EXERCISE AIM =
Using the records below, write out again exactly the lines that begin at the line containing "Y74N beside target" and end at the line containing "Engineer: And V49M, on", and no other lines.

(Stored items from a collection)
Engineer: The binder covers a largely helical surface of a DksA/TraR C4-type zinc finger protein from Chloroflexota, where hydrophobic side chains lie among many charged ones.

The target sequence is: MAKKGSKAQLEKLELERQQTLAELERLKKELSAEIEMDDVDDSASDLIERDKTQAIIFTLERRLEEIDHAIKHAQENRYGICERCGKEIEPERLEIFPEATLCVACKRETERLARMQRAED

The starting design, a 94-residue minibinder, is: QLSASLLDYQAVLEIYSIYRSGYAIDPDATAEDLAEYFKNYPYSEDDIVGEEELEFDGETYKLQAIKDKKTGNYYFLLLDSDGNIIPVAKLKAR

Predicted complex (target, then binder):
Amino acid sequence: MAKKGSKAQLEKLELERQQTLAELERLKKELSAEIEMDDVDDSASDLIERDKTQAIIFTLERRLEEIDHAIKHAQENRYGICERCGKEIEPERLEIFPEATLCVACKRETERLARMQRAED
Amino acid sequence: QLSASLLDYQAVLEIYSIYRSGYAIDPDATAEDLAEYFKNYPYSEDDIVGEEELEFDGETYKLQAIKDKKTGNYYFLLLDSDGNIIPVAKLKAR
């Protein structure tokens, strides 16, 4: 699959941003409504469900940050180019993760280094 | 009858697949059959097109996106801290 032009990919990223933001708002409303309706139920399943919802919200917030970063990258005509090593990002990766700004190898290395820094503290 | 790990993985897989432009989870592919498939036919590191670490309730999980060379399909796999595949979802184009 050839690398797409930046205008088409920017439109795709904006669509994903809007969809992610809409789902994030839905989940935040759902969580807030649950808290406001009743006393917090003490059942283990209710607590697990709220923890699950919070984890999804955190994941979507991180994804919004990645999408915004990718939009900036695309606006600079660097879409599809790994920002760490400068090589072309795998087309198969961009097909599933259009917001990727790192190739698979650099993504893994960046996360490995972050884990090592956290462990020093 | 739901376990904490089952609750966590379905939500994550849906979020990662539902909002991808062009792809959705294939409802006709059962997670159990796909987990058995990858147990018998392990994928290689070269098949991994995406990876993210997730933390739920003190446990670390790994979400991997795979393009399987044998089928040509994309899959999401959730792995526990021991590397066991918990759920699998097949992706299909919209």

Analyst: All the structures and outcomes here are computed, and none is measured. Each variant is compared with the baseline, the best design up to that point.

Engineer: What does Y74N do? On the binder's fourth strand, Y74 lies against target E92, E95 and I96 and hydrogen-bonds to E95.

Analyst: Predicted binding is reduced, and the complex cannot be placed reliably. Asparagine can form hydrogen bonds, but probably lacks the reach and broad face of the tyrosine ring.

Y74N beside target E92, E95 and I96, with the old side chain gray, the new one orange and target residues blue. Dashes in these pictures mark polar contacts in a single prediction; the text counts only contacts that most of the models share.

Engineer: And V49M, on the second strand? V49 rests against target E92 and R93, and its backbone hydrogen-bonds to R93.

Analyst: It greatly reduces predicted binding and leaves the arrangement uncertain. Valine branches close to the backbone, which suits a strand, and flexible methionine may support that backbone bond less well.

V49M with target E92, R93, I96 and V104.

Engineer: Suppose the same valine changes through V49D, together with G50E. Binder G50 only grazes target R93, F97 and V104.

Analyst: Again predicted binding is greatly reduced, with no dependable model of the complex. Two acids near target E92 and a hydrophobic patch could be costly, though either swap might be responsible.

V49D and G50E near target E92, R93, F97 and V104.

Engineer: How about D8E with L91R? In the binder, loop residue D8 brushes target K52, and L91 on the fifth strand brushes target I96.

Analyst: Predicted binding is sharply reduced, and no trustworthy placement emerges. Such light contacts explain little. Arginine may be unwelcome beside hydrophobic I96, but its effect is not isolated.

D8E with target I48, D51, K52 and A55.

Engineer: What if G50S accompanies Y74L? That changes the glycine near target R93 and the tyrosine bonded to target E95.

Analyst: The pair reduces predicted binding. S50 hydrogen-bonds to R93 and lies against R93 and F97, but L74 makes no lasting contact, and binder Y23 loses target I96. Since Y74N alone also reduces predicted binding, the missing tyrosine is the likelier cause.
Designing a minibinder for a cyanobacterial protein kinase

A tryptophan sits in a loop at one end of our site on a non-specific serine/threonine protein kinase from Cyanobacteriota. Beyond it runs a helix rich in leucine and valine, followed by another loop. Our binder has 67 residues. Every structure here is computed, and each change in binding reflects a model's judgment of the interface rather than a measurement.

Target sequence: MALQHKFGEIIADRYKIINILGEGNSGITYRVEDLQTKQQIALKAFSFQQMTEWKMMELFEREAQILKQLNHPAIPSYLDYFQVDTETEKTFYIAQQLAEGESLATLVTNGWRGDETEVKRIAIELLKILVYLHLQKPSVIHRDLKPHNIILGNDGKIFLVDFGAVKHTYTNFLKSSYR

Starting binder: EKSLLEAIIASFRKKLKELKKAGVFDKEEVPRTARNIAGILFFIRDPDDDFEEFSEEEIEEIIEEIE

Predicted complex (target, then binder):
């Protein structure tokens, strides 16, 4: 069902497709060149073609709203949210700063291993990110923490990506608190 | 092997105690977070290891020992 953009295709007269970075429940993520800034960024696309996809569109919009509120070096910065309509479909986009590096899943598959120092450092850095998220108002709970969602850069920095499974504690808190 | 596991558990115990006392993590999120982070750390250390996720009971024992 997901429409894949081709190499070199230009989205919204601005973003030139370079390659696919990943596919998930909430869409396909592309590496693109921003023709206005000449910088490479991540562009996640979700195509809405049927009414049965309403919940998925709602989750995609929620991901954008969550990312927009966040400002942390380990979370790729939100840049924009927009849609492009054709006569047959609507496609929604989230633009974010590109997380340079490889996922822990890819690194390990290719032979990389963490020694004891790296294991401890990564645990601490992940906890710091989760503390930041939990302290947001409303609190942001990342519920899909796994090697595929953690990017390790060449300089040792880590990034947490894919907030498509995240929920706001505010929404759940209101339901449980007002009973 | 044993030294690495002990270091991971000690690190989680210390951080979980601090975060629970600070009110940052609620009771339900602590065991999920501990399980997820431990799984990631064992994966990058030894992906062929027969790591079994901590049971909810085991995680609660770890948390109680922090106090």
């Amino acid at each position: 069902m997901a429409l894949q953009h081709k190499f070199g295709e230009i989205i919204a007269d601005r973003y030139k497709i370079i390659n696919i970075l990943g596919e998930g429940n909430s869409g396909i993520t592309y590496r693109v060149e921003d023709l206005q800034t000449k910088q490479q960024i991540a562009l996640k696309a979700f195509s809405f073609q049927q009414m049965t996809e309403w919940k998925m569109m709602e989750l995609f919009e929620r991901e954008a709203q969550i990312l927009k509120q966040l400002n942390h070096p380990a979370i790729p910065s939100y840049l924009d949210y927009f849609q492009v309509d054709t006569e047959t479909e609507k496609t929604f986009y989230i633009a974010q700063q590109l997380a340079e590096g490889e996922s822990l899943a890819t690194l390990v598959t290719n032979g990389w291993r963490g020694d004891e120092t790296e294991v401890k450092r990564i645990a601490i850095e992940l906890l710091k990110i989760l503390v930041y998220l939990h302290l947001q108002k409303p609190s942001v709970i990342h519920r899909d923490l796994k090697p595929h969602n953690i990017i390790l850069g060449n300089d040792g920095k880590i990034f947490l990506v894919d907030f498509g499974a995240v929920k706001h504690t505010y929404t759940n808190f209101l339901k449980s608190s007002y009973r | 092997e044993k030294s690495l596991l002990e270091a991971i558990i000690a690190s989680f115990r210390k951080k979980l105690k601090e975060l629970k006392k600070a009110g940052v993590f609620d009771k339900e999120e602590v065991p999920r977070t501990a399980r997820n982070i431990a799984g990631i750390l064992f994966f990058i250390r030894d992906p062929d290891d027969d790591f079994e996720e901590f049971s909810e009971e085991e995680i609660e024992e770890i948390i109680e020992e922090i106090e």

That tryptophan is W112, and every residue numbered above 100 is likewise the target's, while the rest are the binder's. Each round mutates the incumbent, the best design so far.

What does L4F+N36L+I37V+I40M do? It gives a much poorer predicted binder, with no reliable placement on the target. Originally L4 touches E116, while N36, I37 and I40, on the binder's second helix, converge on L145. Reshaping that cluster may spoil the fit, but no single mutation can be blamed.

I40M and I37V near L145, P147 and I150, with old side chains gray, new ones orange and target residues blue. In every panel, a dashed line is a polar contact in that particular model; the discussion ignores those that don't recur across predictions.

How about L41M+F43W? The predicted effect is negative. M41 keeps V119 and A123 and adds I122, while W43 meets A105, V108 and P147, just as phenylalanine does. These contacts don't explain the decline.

TASK RESPONSE =
Y74N beside target E92, E95 and I96, with the old side chain gray, the new one orange and target residues blue. Dashes in these pictures mark polar contacts in a single prediction; the text counts only contacts that most of the models share.

Engineer: And V49M, on the second strand? V49 rests against target E92 and R93, and its backbone hydrogen-bonds to R93.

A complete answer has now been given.